*Task directions*
In how many lines of the records does the string "first" appear? State only the number.
..........
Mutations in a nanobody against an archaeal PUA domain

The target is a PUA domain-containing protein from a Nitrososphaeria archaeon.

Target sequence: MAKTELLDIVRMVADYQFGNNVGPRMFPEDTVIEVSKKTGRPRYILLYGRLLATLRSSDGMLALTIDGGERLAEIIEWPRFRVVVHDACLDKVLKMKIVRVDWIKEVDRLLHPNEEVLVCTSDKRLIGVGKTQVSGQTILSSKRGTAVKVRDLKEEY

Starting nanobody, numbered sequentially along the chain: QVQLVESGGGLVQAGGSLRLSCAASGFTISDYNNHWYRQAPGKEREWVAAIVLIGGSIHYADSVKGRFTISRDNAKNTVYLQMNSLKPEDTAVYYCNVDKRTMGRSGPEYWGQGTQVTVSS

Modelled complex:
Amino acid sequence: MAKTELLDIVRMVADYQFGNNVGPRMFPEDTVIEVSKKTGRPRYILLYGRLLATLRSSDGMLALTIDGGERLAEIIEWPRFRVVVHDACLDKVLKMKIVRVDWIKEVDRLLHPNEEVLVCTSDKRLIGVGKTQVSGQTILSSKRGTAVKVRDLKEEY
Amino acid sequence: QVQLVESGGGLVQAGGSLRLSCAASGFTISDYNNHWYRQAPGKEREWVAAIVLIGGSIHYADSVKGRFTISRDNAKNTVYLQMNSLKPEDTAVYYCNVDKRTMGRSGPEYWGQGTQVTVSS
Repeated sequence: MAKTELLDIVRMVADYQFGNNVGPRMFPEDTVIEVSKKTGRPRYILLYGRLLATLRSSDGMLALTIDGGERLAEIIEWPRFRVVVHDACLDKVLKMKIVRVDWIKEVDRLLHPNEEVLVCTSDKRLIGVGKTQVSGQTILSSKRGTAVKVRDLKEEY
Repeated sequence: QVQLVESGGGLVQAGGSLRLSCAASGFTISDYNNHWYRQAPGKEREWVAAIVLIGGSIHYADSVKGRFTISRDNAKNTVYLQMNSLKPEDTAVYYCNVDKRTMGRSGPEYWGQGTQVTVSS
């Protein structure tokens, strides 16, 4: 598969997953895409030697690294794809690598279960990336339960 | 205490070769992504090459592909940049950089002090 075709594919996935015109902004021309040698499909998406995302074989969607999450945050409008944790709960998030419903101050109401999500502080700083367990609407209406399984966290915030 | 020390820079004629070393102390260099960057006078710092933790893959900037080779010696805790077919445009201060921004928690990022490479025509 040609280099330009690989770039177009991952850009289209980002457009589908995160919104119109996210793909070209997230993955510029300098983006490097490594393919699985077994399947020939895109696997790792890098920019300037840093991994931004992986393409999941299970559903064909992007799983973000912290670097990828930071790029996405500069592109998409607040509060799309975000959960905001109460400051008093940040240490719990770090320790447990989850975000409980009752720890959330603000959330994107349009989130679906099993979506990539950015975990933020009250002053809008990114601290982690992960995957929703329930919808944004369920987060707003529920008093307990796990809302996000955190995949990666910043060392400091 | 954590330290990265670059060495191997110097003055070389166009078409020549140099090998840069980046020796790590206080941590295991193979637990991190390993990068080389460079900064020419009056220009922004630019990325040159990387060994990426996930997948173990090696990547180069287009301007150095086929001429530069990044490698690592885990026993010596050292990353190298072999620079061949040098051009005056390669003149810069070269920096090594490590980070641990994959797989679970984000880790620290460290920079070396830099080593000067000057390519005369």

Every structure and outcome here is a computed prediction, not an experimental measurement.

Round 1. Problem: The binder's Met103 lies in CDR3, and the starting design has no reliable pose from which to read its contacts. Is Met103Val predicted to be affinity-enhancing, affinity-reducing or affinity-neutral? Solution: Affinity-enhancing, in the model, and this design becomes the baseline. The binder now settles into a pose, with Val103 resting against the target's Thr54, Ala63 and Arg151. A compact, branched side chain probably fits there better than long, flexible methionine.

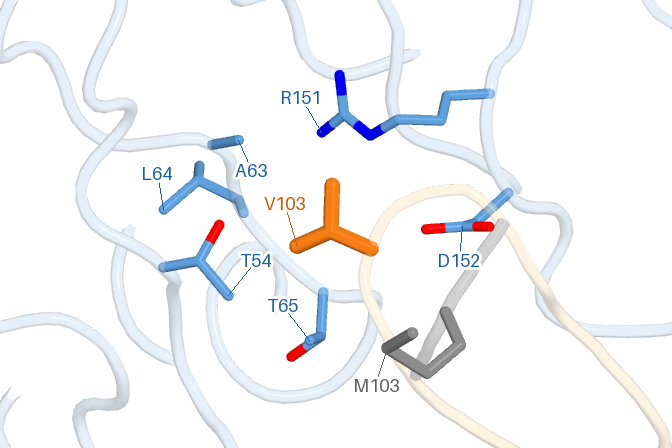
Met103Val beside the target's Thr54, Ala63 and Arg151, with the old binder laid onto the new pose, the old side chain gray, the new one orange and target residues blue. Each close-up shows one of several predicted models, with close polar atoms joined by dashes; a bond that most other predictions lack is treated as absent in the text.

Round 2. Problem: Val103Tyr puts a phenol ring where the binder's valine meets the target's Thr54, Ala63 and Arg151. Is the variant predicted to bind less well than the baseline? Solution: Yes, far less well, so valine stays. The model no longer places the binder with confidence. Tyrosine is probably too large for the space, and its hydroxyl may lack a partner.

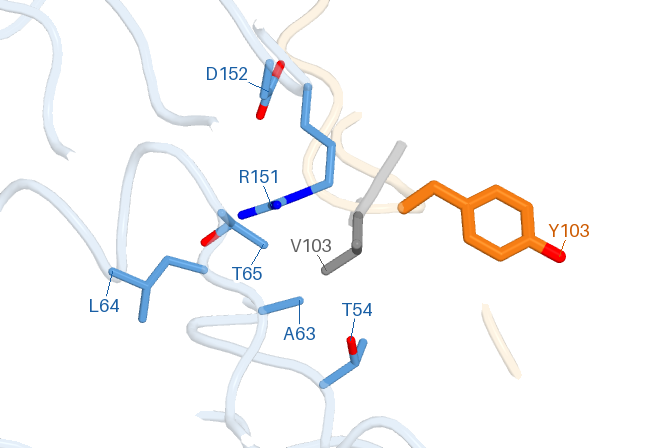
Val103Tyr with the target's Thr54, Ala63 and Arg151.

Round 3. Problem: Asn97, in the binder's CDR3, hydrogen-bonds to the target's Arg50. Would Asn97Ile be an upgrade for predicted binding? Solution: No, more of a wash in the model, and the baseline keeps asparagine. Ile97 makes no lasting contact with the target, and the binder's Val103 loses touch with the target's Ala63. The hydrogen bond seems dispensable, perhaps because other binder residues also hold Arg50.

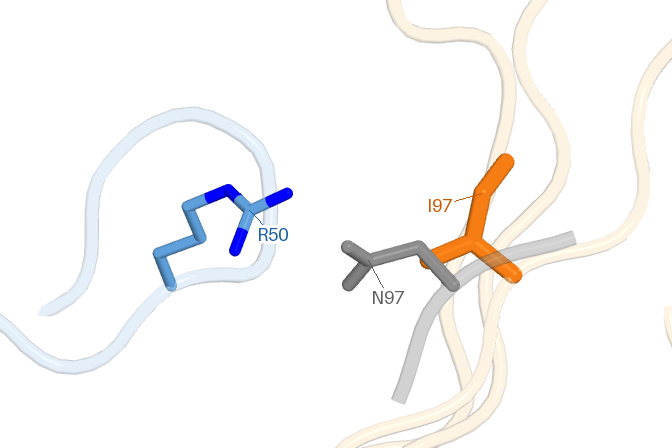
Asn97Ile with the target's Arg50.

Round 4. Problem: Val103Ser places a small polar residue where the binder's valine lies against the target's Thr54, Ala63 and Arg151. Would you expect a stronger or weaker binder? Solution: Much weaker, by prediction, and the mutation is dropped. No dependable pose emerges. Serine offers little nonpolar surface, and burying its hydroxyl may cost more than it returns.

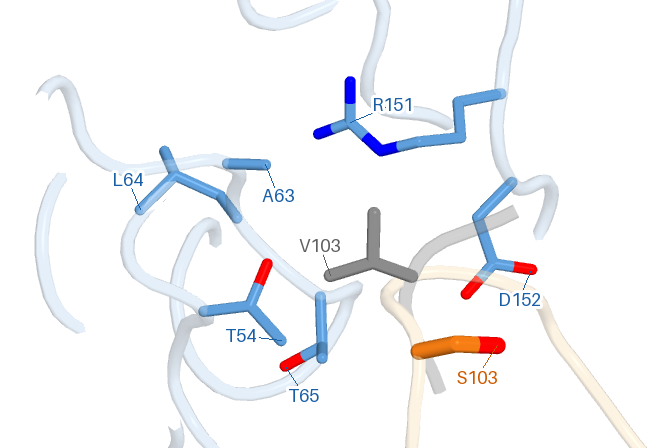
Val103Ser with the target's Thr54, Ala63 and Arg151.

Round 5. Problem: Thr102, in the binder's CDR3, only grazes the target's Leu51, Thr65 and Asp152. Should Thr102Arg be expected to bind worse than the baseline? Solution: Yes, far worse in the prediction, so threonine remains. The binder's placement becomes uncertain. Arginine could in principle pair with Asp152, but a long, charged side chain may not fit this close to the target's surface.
..........
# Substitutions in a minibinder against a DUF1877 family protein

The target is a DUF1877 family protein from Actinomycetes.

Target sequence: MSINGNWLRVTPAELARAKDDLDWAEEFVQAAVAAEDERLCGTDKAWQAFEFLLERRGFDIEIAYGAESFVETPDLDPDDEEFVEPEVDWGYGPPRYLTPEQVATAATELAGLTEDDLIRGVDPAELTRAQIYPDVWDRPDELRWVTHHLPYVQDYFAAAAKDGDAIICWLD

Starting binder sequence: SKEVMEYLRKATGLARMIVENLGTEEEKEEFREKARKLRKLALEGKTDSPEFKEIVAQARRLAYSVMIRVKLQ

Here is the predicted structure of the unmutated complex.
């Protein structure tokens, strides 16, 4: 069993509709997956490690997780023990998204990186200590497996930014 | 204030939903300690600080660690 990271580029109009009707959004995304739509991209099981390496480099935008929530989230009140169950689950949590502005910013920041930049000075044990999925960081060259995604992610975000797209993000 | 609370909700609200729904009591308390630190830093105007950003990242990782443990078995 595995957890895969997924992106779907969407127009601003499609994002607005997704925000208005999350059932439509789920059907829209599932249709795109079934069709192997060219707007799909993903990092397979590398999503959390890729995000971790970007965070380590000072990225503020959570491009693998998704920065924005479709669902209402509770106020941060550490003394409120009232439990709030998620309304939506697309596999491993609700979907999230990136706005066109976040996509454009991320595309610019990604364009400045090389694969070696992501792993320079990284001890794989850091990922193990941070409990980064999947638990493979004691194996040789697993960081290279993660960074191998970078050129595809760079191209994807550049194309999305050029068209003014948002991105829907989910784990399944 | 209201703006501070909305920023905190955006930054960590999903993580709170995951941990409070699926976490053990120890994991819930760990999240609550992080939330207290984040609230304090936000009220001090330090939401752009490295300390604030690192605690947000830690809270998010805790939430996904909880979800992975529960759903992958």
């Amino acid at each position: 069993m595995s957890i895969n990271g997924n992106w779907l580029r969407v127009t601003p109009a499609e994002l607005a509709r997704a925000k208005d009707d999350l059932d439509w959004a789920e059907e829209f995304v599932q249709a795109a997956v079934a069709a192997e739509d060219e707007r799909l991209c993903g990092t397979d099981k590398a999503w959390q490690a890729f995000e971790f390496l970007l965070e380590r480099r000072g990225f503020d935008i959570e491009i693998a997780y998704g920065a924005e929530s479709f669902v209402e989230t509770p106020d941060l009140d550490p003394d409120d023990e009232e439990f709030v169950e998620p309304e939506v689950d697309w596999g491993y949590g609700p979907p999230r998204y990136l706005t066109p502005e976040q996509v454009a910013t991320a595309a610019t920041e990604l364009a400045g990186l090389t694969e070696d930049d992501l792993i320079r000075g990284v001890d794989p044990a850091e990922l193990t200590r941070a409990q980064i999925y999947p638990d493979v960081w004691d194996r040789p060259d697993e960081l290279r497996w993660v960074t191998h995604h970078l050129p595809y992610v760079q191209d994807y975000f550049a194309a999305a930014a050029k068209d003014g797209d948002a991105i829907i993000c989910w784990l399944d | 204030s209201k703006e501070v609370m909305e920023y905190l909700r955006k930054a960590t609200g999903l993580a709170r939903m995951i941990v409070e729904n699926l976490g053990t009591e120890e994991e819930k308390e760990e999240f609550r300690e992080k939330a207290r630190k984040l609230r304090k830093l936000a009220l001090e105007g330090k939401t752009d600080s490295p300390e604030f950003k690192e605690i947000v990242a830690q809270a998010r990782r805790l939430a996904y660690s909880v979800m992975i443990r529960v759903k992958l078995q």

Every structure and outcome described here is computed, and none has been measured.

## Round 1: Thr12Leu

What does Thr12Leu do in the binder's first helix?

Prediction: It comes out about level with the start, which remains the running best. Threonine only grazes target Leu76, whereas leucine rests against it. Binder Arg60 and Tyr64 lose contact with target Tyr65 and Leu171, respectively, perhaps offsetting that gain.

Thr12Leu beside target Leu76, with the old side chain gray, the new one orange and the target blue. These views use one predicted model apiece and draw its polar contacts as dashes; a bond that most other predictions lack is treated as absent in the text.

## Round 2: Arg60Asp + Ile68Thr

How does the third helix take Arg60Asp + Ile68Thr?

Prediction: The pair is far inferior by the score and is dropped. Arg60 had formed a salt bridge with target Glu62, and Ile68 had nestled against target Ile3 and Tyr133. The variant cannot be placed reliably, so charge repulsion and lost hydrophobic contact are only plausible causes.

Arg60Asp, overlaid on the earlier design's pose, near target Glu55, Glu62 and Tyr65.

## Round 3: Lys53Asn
..........
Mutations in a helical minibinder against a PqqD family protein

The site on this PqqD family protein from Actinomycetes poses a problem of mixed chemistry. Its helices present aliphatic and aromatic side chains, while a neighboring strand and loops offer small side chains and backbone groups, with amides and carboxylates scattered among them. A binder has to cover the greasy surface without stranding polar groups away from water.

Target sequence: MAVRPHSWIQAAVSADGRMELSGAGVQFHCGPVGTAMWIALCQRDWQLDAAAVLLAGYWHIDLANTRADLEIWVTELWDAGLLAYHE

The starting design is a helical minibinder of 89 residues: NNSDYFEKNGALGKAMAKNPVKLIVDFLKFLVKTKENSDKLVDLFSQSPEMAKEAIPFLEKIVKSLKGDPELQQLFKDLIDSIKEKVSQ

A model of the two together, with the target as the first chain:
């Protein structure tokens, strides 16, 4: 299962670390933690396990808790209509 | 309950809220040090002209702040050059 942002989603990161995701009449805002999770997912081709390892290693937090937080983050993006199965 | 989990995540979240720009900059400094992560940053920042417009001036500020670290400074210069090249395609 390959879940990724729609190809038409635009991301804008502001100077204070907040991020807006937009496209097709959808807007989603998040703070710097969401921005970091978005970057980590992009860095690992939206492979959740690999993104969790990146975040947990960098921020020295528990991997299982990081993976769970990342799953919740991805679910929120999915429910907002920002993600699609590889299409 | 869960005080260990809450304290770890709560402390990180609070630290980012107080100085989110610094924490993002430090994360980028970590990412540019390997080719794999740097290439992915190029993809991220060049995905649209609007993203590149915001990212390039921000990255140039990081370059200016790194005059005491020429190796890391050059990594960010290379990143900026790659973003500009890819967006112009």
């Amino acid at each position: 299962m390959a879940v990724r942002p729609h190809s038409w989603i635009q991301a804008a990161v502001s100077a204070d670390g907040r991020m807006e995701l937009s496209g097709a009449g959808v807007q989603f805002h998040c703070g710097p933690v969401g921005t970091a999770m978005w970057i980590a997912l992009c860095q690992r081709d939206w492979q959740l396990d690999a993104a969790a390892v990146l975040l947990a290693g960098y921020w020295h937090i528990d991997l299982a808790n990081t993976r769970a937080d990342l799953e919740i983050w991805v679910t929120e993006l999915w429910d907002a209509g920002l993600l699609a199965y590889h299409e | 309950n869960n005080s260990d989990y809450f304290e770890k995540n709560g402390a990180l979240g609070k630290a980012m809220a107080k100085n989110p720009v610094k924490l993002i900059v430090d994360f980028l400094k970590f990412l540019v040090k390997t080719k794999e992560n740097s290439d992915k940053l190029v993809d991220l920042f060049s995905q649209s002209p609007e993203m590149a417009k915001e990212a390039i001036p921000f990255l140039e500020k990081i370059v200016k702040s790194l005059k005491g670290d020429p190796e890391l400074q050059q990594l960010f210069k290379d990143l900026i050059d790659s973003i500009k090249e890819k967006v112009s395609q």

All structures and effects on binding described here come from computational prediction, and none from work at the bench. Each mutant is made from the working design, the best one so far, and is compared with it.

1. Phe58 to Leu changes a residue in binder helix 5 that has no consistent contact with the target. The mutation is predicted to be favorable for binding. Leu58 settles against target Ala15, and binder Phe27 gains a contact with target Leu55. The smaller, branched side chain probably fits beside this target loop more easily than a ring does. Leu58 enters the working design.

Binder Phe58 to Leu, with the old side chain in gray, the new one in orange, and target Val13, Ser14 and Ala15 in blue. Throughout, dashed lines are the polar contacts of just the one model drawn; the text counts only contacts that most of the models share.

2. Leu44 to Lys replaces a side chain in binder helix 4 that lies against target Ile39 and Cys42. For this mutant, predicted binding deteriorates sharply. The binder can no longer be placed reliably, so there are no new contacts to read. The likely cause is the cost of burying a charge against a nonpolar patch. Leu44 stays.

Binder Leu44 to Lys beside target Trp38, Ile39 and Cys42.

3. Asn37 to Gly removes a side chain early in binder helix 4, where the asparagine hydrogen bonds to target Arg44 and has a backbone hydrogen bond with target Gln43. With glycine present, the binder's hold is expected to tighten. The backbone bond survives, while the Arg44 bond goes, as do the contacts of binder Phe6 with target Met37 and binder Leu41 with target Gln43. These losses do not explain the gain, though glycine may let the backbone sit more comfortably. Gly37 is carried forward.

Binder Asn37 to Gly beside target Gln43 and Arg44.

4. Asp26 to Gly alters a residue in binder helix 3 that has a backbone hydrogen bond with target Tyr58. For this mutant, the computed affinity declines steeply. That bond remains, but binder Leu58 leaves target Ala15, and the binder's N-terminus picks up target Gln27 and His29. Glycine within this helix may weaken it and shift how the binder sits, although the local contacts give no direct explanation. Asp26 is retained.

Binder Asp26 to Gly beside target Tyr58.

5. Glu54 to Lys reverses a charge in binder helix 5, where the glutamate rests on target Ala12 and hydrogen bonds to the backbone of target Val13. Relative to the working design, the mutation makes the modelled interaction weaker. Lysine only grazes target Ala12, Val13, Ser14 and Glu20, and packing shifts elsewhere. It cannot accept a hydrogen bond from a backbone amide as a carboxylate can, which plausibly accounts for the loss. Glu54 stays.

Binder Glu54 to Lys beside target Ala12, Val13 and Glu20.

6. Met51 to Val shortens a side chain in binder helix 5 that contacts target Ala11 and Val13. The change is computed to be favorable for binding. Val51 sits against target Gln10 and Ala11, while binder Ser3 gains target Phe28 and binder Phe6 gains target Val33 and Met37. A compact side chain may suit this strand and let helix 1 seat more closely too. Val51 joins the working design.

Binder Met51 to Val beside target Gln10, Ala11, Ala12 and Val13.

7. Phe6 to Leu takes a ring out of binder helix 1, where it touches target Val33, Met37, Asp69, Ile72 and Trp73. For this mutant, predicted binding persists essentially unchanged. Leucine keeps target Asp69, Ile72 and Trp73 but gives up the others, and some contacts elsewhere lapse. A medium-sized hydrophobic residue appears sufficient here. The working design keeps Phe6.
..........
*Completed task*
2